━━━━━ PROVIDED INFORMATION
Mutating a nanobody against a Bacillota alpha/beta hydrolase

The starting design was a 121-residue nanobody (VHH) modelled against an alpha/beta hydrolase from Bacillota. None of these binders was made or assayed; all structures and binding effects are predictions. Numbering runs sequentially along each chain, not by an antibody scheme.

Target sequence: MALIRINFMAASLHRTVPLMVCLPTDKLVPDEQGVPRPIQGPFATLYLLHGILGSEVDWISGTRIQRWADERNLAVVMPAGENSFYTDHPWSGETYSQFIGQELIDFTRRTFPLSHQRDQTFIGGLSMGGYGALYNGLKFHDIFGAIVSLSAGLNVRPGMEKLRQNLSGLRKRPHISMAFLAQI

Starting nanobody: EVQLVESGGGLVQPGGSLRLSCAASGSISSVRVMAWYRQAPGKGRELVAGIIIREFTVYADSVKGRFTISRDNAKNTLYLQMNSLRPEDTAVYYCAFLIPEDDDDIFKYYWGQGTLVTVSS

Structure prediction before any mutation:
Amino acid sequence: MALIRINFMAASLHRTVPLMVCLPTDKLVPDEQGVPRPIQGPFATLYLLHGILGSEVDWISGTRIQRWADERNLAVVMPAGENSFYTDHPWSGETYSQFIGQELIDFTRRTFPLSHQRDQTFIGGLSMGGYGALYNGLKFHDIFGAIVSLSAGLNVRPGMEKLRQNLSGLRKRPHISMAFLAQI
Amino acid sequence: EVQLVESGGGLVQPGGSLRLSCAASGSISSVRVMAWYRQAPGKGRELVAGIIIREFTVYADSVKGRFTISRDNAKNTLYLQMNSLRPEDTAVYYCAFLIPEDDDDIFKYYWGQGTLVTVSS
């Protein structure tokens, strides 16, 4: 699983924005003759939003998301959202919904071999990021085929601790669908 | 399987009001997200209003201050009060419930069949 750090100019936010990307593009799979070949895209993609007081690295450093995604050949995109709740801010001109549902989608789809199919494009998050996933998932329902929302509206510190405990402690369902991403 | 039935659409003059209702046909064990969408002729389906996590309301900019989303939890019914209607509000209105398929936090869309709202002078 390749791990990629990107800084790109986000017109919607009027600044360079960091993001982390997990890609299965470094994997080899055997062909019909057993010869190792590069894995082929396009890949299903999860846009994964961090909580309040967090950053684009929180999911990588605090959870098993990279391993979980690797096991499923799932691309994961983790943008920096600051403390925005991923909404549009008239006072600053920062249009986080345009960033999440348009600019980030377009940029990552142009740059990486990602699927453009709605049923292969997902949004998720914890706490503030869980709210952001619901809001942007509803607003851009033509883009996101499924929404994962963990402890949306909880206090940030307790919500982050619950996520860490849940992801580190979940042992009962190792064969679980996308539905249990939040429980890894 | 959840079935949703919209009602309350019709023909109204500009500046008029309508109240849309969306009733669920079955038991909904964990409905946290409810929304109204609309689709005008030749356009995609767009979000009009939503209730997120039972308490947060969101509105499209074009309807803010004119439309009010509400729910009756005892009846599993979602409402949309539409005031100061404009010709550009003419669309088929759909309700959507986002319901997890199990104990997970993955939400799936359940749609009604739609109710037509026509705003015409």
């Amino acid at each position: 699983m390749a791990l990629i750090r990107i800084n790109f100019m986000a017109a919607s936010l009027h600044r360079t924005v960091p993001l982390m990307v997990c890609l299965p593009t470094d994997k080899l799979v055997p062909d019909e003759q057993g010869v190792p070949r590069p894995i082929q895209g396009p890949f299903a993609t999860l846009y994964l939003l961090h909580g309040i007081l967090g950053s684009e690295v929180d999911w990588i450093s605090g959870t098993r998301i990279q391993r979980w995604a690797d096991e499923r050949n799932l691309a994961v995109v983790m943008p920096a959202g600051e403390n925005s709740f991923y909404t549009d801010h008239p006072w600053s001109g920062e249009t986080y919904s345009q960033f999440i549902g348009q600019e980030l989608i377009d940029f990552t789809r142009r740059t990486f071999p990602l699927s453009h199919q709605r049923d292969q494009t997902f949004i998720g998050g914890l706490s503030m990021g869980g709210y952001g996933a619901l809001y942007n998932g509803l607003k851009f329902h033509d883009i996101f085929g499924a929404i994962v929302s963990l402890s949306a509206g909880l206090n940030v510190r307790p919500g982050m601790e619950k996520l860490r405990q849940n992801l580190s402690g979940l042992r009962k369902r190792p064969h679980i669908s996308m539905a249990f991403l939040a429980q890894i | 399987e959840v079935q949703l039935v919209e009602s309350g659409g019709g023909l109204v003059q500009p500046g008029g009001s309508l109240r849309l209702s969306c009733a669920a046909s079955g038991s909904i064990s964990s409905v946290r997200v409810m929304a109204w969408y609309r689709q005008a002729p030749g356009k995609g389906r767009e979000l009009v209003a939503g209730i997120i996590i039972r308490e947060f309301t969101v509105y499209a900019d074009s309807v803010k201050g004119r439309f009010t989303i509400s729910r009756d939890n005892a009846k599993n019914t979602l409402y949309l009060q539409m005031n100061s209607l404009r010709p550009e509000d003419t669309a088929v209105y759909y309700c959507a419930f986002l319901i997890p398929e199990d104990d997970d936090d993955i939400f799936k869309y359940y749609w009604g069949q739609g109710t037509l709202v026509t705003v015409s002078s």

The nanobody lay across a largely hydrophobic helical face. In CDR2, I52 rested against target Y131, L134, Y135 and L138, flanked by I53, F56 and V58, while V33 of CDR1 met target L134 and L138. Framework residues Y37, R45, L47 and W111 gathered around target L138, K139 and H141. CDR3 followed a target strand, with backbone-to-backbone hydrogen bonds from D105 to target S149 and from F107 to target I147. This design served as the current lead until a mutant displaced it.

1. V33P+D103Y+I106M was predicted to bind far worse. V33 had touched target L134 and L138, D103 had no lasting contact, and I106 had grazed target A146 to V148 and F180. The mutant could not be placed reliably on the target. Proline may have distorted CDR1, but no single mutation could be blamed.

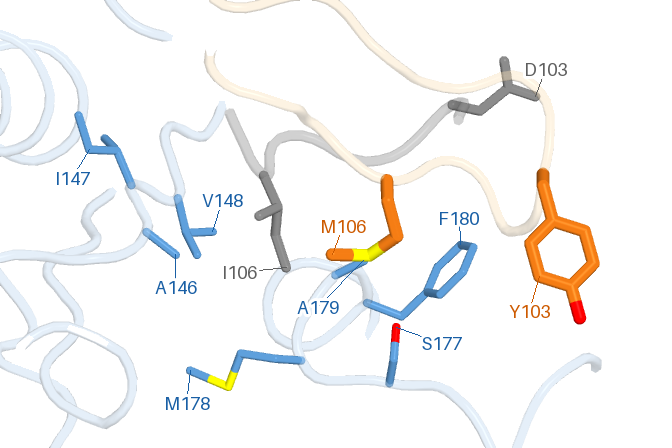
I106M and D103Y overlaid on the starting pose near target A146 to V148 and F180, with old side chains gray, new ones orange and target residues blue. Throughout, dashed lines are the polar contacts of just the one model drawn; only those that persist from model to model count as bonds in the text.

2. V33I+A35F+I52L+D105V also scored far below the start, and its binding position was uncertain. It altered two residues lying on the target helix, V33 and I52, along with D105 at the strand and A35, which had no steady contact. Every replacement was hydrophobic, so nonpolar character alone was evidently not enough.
━━━━━━━━━━
• _ACTION ITEM_:
How would the lines above read from the one with "The nanobody lay" to the one with "I106M and D103Y", inclusive, with no pictures? Write them out exactly.

• _TASK OUTPUT_:
The nanobody lay across a largely hydrophobic helical face. In CDR2, I52 rested against target Y131, L134, Y135 and L138, flanked by I53, F56 and V58, while V33 of CDR1 met target L134 and L138. Framework residues Y37, R45, L47 and W111 gathered around target L138, K139 and H141. CDR3 followed a target strand, with backbone-to-backbone hydrogen bonds from D105 to target S149 and from F107 to target I147. This design served as the current lead until a mutant displaced it.

1. V33P+D103Y+I106M was predicted to bind far worse. V33 had touched target L134 and L138, D103 had no lasting contact, and I106 had grazed target A146 to V148 and F180. The mutant could not be placed reliably on the target. Proline may have distorted CDR1, but no single mutation could be blamed.

I106M and D103Y overlaid on the starting pose near target A146 to V148 and F180, with old side chains gray, new ones orange and target residues blue. Throughout, dashed lines are the polar contacts of just the one model drawn; only those that persist from model to model count as bonds in the text.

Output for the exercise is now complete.